Titre original: | Airport |
Réalisateur: | George Seaton |
Sortie: | Cinéma |
Durée: | 137 minutes |
Date: | 03 avril 1970 |
Note: | |
Rien ne va plus à l’aéroport de Lincoln, paralysé par une tempête de neige sans pareille. Le directeur Mel Bakersfeld œuvre jour et nuit à le garder opérationnel, au grand dam de sa femme Cindy qui considère son mariage comme un échec. Tandis que la gestion de la crise météorologique est vivement critiquée par le pilote Vernon Demerest, le beau-frère de Bakersfeld, ce dernier trouve du réconfort auprès de Tanya Livingston, la responsable du service client de la compagnie Trans Global. Lorsqu’un avion reste bloqué dans la neige, ce qui nécessite la fermeture de la plus grande piste, le trafic aérien autour de Lincoln devrait être interrompu. Mais un Boeing à destination de Rome, piloté par Demerest, se trouve en difficulté au dessus de l’océan, à cause d’un passager déséquilibré mental qui menace de faire exploser une bombe en plein vol.
Critique de Tootpadu
C’est ainsi que tout a commencé, la mode d’une décennie qui consistait à trouver des circonstances de plus en plus abracadabrantes pour voir périr une par une des vedettes plus très fraîches, la moquerie jouissive de ces scénarios catastrophes par la suite notamment à travers l’œuvre du tandem ZAZ, une brève renaissance encore une fois dix ans plus tard au milieu des années 1990, et enfin les derniers sursauts d’un genre moribond qui est artificiellement gardé en vie par Wolfgang Petersen et Roland Emmerich. Tout cela, nous le devons au succès commercial extraordinaire de cette adaptation du roman de Arthur Hailey, à une époque où la vieille garde de Hollywood ne savait guère comment tirer profit de la nouvelle génération contestataire et iconoclaste. Sans surprise, ce premier volet dans l’univers d’Airport paraît régulièrement comme un dinosaure filmique sans la moindre agilité narrative ou une inventivité formelle qui irait plus loin que l’emploi systématique du dispositif de l’écran divisé dès que quelqu’un passe un coup de fil. Et pourtant, derrière la façade d’une trivialité par moments risible, l’avant-dernier film du réalisateur George Seaton évoque des sujets qui, étrangement, résonnent tout à fait de nos jours.

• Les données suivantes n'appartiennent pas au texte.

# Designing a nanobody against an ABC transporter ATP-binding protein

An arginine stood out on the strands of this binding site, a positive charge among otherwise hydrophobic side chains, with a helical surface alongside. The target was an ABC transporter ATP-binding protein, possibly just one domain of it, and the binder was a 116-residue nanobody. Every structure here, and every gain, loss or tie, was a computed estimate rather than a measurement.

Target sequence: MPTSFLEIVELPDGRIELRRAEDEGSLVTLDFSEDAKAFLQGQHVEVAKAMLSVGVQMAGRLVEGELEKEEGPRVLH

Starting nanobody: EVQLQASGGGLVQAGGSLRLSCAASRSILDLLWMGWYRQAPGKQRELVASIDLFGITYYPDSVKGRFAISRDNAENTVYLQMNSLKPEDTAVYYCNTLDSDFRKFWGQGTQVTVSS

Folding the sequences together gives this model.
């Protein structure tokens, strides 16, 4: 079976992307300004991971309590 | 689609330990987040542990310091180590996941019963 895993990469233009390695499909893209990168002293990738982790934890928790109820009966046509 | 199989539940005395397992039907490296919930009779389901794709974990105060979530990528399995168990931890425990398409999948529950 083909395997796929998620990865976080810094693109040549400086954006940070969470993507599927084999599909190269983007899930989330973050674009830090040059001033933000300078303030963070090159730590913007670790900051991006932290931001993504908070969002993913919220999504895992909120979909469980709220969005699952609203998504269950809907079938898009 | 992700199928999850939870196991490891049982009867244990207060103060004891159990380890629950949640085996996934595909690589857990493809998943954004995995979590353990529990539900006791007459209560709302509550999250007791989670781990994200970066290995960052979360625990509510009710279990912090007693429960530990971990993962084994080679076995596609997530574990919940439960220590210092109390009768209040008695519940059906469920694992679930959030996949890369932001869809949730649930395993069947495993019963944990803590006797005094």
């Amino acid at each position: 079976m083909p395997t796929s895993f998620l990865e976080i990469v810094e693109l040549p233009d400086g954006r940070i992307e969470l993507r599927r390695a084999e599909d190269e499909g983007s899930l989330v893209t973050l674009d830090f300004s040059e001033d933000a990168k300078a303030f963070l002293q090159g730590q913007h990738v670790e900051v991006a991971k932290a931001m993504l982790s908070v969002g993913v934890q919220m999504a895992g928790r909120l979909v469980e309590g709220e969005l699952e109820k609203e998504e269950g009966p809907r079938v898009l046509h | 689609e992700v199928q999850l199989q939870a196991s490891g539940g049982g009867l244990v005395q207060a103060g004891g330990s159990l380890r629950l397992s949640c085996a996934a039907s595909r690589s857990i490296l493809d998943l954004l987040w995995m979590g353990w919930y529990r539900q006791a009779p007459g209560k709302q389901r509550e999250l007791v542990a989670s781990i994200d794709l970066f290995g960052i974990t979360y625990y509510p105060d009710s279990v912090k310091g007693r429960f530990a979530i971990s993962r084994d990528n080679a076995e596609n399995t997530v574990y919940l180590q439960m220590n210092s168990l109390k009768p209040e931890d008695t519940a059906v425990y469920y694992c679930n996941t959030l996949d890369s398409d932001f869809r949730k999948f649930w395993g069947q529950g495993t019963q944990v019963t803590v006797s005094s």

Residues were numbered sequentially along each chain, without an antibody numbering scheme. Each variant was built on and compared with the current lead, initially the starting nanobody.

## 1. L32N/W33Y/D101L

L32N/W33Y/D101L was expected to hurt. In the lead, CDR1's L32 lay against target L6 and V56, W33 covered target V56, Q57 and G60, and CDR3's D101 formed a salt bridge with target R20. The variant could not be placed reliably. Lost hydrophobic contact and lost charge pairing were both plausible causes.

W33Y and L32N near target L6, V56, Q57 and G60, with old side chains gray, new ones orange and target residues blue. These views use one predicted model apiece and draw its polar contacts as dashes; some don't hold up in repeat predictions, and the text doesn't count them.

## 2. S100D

La gestion de la tension dramatique de Airport doit paraître entièrement exsangue aujourd’hui, surtout parce que l’avion en détresse ne décolle qu’à l’issue de la première moitié de la durée du film. En ce sens, ce faux roman de gare ressemble plus à Hôtel International de Anthony Asquith, ou comment des passagers cloués au sol par un brouillard épais s’ennuient fermement, qu’à ses suites infiniment plus dynamiques et basées sur l’action. Mais la nature bavarde du film permet justement d’aborder un large éventail de thèmes qui n’existaient alors qu’à l’état embryonnaire. Outre la détresse matérielle de certains personnages, en premier lieu ceux qui sont la cause de toute cette agitation, et une approche faussement progressiste de points qui ont dû offusquer la morale bien pensante de l’époque, comme l’avortement ou l’adultère, ce sont surtout des problématiques propres à notre rapport à l’aviation qui nous ont interpellé.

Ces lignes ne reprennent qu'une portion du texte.